- Date: 9 – 15 February
- Edition: 8th
- Surface: Hard (indoor)
- Location: Pau, France

Champions

Singles
- Raphaël Collignon

Doubles
- Sriram Balaji / Neil Oberleitner
- ← 2025 · Teréga Open Pau–Pyrénées · 2027 →

= 2026 Teréga Open Pau–Pyrénées =

The 2026 Teréga Open Pau–Pyrénées was a professional tennis tournament played on indoor hardcourts. It was the eighth edition of the tournament which was part of the 2026 ATP Challenger Tour. It took place in Pau, France between 9 and 15 February 2026.

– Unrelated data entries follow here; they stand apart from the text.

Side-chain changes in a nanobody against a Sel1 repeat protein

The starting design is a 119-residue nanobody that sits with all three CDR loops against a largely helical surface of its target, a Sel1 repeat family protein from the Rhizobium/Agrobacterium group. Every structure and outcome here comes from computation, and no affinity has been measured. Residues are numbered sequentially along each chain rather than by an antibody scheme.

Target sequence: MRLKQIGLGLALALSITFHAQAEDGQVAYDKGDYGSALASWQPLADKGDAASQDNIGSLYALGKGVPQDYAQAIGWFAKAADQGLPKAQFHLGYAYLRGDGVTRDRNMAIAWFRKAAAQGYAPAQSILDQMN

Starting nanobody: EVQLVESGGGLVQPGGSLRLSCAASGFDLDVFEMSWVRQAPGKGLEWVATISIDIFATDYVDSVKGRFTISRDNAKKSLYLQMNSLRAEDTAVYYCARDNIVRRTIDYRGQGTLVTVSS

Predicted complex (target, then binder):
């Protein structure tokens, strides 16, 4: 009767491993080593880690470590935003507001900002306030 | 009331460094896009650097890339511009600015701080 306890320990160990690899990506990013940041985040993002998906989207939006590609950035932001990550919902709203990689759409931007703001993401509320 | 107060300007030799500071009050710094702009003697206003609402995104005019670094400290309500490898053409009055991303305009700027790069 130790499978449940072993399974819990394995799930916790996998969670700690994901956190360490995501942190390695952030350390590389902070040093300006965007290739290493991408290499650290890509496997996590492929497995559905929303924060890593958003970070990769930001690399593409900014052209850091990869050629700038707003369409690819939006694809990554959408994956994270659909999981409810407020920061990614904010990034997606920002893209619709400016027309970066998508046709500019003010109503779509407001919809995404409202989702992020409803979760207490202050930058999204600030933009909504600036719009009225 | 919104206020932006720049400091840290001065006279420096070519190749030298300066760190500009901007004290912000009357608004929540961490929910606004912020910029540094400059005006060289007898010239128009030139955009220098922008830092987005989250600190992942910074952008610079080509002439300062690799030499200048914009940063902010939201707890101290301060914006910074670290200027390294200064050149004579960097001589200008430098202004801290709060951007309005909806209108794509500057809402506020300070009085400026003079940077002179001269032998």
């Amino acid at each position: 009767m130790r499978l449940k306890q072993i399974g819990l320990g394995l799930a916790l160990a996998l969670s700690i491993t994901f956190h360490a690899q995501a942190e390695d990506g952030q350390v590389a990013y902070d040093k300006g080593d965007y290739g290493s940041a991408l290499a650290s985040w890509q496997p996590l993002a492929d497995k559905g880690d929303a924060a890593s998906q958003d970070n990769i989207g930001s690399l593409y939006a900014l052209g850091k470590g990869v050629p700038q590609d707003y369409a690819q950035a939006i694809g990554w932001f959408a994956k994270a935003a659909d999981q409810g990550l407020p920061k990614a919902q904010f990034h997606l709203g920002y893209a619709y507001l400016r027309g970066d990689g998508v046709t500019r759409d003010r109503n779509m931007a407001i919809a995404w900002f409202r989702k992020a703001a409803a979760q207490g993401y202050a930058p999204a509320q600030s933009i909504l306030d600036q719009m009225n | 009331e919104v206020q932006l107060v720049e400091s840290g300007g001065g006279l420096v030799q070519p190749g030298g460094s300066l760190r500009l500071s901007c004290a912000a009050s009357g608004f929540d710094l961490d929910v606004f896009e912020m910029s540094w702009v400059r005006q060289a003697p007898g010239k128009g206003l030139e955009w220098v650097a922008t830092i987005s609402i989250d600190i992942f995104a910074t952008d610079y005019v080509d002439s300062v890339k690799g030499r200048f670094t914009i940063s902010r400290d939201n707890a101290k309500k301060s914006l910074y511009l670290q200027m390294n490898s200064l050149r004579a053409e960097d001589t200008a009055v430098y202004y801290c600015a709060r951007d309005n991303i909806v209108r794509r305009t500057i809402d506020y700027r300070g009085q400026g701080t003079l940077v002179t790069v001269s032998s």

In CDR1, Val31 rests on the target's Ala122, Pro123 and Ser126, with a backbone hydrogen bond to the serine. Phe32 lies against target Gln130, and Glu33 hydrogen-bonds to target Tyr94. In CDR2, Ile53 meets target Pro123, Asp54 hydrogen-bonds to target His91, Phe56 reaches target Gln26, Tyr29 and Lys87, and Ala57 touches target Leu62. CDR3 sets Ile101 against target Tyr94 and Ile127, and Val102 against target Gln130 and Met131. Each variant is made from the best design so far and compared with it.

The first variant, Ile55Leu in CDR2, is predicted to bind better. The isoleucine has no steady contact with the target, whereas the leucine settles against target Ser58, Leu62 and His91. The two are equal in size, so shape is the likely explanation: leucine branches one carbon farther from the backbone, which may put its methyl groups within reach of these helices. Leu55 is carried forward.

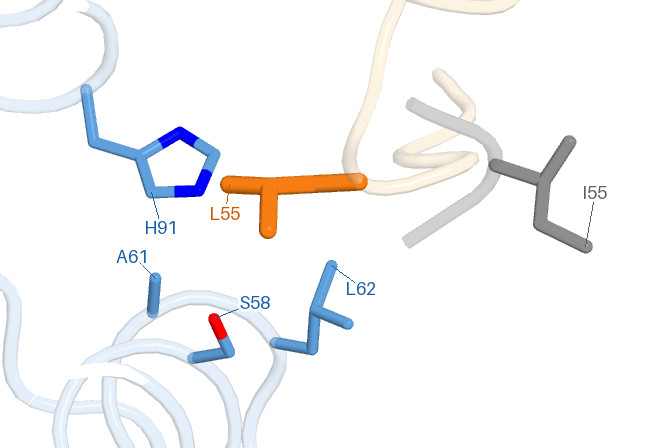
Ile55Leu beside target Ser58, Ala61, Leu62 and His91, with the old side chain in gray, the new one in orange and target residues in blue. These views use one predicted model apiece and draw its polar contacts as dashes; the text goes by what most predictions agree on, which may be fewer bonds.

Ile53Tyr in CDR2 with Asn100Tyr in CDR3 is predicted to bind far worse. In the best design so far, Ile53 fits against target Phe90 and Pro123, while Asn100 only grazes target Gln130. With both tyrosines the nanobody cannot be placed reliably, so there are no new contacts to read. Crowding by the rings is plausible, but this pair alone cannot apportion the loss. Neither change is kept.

==Singles main-draw entrants==
===Seeds===

| Country | Player | Rank^{1} | Seed |
|---|---|---|---|
| BEL | Raphaël Collignon | 72 | 1 |
| KAZ | Alexander Shevchenko | 87 | 2 |
| BEL | Alexander Blockx | 105 | 3 |
| ITA | Luca Nardi | 106 | 4 |
| BEL | David Goffin | 115 | 5 |
| FRA | Luca Van Assche | 127 | 6 |
| FRA | Benjamin Bonzi | 128 | 7 |
| TUN | Moez Echargui | 142 | 8 |

- ^{1} Rankings are as of 2 February 2026.

===Other entrants===
The following players received wildcards into the singles main draw:
- FRA Arthur Bouquier
- BEL David Goffin
- FRA Moïse Kouamé

The following players received entry into the singles main draw as special exempts:
- Pavel Kotov
- UKR Oleg Prihodko

The following player received entry into the singles main draw as an alternate:
- FRA Dan Added

The following players received entry from the qualifying draw:
- FRA Felix Balshaw
- SUI Rémy Bertola
- GER Henri Squire
- FRA Clément Tabur
- JPN James Trotter
- GER Patrick Zahraj

The following player received entry as a lucky loser:
- KAZ Mikhail Kukushkin

==Champions==
===Singles===

- BEL Raphaël Collignon def. FRA Benjamin Bonzi 7–6^{(7–5)}, 6–1.

===Doubles===

- IND Sriram Balaji / AUT Neil Oberleitner def. SUI Jakub Paul / CZE Matěj Vocel 1–6, 6–3, [13–11].